Decibel is seeking a Subject Matter Expert within Human Genetics, reporting to the Director of Computational Biology, to help drive collection and analysis of data around the genetics of hearing function, hearing loss, and genetic deafness. Responsibilities will include:
Design, conduct, and analyze human genetics studies to help drive drug discovery and development.
Identify and develop relationships with appropriate external partners.
Develop sample collection and genotyping strategy.
Work with translational sciences group to develop cohort selection and phenotyping strategies.
Develop and implement computational analysis strategy with appropriate statistical rigor.
Help develop a robust platform for human genetics data storage and access.
Help guide genomics platform efforts at Decibel, including genetic screening, single-cell RNAseq, and other data types.
Apply and/or develop data-mining techniques for target identification.
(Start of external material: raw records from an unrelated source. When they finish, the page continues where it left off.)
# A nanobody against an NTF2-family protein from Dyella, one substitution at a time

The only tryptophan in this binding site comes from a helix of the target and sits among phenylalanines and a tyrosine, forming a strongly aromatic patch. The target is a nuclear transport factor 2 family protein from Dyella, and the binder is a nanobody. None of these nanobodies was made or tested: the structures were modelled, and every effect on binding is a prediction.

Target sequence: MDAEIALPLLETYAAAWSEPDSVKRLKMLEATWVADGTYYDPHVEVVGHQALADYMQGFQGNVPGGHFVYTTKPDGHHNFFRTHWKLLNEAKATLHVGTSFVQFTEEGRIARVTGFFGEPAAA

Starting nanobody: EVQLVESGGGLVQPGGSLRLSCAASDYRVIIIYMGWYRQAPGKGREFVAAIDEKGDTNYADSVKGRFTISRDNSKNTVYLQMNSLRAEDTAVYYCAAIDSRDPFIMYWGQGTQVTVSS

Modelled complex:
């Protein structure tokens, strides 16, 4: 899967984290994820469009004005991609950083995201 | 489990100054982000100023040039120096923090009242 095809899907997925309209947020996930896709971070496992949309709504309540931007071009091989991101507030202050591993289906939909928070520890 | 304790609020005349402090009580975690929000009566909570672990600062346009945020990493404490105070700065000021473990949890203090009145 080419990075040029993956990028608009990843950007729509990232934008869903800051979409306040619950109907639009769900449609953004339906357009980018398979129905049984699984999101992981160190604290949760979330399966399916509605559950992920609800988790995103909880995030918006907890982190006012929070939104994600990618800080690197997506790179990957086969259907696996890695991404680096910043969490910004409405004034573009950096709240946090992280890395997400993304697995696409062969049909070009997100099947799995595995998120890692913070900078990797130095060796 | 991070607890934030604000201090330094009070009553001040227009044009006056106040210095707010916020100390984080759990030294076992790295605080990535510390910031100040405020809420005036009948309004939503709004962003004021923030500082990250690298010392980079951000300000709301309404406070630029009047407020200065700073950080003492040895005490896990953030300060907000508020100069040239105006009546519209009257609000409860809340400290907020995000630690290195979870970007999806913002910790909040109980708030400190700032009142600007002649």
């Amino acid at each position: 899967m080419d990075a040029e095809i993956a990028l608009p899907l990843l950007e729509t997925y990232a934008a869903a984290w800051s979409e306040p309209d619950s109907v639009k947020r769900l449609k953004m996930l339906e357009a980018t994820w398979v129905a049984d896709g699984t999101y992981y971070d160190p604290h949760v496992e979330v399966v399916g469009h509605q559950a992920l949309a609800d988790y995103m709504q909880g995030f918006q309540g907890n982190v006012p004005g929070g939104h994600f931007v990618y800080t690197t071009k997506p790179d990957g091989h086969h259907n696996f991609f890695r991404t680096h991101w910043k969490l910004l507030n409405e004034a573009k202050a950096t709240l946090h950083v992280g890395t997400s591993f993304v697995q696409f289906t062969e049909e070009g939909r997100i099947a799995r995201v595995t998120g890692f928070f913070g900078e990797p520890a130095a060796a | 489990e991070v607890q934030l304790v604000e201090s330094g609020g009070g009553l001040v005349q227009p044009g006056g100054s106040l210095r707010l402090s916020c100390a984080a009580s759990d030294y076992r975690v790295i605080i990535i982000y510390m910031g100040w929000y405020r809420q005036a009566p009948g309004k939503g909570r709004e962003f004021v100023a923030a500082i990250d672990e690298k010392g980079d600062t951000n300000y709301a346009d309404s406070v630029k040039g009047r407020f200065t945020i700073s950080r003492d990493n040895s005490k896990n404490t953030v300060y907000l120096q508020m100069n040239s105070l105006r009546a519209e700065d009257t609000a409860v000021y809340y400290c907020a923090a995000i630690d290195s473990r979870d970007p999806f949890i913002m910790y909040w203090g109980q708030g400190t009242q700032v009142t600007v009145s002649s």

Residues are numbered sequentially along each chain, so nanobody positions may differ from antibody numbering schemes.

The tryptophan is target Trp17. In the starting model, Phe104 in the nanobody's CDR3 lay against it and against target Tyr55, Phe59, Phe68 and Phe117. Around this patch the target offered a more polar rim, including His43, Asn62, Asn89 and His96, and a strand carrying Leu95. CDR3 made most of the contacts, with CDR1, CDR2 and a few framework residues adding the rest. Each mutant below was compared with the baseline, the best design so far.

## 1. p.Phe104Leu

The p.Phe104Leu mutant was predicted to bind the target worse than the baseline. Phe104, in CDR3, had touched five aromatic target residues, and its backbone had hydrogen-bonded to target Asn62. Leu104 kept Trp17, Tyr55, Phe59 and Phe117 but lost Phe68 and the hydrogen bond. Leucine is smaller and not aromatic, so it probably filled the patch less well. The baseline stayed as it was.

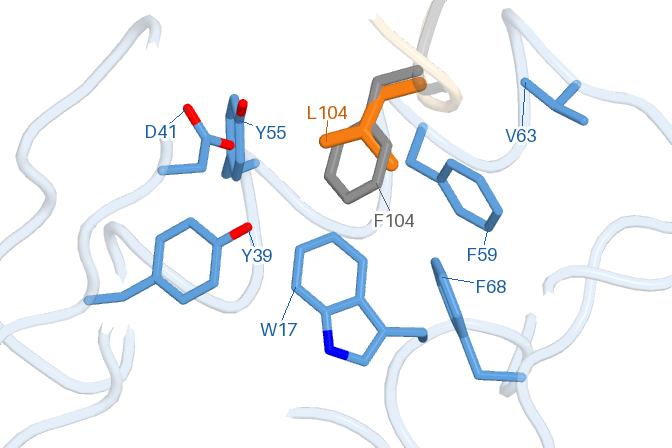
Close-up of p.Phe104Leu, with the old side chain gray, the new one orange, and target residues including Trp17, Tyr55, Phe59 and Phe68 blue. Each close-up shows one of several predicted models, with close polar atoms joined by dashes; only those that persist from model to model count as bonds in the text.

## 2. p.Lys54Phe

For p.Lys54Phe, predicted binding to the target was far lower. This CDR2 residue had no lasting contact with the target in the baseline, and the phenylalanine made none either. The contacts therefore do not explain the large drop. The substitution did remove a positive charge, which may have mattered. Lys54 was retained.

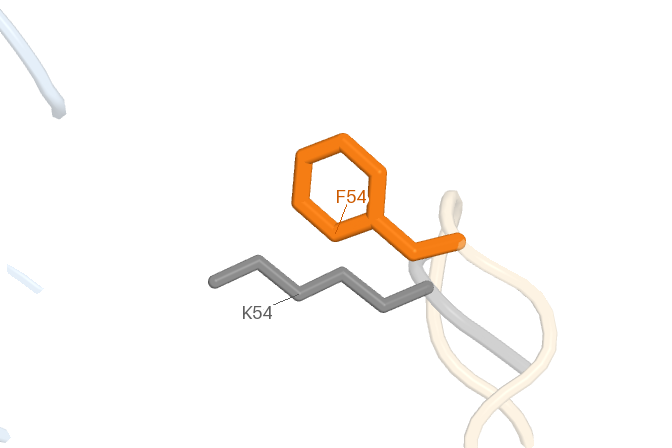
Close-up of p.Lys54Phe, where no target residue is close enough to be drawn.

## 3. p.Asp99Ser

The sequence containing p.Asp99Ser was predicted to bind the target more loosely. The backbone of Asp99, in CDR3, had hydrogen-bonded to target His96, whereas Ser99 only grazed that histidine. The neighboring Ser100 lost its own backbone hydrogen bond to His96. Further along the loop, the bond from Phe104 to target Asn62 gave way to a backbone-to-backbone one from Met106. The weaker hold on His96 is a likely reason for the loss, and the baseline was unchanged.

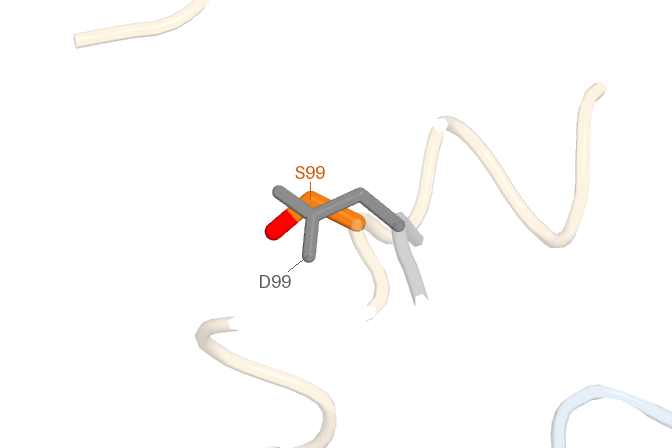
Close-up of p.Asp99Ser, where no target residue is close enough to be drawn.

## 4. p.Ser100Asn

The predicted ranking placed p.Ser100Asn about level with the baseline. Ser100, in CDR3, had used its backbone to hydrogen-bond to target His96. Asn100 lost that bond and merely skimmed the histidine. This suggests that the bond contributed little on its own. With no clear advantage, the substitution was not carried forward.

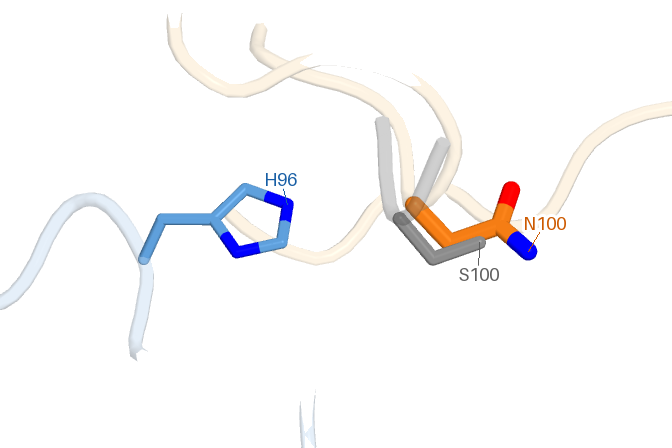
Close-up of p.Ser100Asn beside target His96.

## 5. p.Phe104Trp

Apply machine learning and statistical approaches to establish and benchmark predictive models of disease.
Enhance the scientific reputation of the company through publishing and/or or presenting technical papers to internal and external audiences, and/or contributing to patent applications.
Design and develop innovative, robust analysis pipelines that can be applied in a research and clinical setting.
Develop and contribute to external collaborations and partnerships.
M.S/Ph.D. in bioinformatics, computational biology, genetics or a related discipline.
Strong understanding of statistical and population genetics. Understanding of hearing biology is a plus.
Experience in human genetic analysis and its application to practical problems.
Proficiency in programming and computational analysis. Experience with R, Python and SQL are desirable.
Ability to apply and develop tools for integrative analysis and visualization of multi-dimensional datasets, integrating biochemical, cellular and genomic data using appropriate statistical methods to drive drug discovery projects.
Ability to work effectively with internal and external collaborators to funnel emerging genomics discoveries to guide internal programs and identify partners/consultants to complement internal bioinformatics efforts.
Other ideal areas of scientific expertise:
Fundamental statistics and machine learning applications to life sciences
Predictive modeling, benchmarking
Experience with mining public data sets
Technical proficiencies should include:
Linux in a grid or cloud environment.
One or more scripting and statistical languages
Excellent written and verbal communication skills, particularly of complex information and concepts.